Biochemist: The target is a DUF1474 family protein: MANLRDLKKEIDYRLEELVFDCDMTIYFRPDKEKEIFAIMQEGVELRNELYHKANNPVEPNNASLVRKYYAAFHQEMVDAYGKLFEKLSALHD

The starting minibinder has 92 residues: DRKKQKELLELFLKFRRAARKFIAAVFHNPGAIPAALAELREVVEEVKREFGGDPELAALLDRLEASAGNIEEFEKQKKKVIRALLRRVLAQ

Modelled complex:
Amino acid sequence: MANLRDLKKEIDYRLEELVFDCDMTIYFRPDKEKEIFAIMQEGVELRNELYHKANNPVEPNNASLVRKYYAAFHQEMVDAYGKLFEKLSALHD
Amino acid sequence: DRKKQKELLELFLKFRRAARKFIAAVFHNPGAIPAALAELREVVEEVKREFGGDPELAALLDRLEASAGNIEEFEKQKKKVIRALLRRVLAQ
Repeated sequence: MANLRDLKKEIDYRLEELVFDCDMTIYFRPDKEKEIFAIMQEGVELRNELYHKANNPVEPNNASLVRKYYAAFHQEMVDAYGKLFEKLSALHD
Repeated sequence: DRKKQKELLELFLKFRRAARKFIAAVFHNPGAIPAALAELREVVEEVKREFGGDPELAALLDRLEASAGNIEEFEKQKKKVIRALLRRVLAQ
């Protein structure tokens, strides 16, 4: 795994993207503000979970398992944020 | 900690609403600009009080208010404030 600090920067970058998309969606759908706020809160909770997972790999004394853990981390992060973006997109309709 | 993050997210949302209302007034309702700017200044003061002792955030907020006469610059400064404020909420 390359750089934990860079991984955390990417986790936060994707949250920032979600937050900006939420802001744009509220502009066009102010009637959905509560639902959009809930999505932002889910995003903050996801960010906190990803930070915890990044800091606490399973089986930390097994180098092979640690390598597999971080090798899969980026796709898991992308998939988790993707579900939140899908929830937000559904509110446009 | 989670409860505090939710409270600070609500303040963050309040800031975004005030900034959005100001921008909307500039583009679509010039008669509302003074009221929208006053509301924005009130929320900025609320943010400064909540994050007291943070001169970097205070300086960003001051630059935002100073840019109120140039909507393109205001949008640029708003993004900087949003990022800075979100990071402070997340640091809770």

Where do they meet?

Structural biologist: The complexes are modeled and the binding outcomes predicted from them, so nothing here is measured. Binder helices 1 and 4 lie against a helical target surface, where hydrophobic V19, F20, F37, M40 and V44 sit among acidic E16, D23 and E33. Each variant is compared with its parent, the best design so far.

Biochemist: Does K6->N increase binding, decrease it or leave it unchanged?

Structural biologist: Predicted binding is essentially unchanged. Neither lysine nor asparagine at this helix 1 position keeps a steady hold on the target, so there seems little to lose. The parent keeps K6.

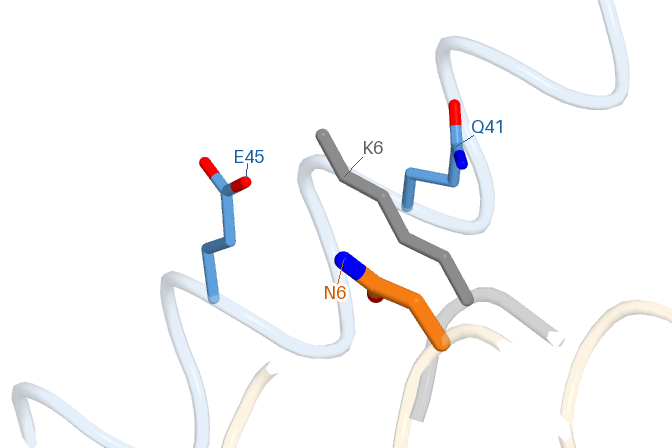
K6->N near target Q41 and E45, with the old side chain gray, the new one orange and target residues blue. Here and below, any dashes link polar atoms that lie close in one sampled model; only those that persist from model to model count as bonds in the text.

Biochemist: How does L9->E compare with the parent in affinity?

________

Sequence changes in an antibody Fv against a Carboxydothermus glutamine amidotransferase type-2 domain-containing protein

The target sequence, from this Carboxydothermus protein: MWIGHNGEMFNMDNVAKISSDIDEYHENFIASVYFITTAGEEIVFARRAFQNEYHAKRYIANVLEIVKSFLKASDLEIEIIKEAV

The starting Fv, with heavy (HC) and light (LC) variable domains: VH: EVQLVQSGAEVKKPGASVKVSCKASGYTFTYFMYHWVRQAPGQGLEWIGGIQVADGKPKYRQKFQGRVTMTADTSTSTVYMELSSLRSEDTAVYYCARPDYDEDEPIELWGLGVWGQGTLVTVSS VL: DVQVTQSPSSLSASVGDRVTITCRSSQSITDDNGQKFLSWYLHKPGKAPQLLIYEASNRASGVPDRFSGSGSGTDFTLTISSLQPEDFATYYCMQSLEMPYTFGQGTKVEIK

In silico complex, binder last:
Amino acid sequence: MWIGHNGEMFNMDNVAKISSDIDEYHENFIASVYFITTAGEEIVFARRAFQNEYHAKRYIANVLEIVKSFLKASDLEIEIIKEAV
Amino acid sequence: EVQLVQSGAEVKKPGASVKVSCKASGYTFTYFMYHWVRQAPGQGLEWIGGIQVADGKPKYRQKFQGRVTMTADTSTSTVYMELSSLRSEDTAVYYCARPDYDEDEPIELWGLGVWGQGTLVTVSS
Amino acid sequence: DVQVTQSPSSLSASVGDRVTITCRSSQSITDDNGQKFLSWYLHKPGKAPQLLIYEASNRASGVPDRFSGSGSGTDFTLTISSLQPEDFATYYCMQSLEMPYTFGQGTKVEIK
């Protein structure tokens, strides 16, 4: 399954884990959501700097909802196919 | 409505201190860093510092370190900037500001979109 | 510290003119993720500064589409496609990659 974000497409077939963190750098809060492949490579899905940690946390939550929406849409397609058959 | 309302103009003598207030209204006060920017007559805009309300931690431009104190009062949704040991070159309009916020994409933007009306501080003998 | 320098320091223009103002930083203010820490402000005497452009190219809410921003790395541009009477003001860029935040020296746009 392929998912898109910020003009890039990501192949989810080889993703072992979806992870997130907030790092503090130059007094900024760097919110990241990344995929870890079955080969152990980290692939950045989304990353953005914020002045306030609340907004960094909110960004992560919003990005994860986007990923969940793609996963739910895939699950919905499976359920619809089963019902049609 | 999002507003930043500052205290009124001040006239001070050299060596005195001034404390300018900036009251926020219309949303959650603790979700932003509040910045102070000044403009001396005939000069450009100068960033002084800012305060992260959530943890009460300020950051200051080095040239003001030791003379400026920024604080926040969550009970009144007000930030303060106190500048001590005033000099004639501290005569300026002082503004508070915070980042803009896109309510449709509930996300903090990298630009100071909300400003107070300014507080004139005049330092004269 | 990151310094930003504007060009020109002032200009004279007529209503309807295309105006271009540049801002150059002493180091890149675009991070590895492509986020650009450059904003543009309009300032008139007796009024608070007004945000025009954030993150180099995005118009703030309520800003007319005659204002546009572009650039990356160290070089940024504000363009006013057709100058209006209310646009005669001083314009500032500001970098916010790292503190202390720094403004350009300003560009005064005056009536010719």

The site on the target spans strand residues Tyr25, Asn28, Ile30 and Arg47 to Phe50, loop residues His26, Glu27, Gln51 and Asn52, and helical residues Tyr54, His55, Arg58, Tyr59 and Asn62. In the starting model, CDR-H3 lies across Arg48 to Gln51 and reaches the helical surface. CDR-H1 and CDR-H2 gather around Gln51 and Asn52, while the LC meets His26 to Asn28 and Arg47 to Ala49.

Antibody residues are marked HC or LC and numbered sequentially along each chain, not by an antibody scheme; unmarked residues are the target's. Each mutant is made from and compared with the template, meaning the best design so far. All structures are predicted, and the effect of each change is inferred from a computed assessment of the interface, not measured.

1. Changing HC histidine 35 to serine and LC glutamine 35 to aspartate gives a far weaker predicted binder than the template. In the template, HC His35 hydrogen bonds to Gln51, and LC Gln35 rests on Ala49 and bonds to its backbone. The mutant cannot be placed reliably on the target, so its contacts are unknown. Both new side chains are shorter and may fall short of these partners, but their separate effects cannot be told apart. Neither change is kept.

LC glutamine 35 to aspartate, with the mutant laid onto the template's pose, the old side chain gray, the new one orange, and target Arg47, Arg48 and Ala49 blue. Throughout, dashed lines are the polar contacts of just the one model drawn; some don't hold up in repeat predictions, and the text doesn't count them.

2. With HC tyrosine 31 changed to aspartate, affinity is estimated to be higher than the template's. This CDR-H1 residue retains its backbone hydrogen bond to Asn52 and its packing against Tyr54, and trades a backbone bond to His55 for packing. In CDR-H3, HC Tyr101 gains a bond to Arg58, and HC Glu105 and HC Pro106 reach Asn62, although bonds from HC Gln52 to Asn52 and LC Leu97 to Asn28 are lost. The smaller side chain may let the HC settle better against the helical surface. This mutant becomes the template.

________

▸ **Assignment**
Wherever the word "Biochemist" appears in the listing above, copy that line.

▸ **The answer**
Biochemist: The target is a DUF1474 family protein: MANLRDLKKEIDYRLEELVFDCDMTIYFRPDKEKEIFAIMQEGVELRNELYHKANNPVEPNNASLVRKYYAAFHQEMVDAYGKLFEKLSALHD
Biochemist: Does K6->N increase binding, decrease it or leave it unchanged?
Biochemist: How does L9->E compare with the parent in affinity?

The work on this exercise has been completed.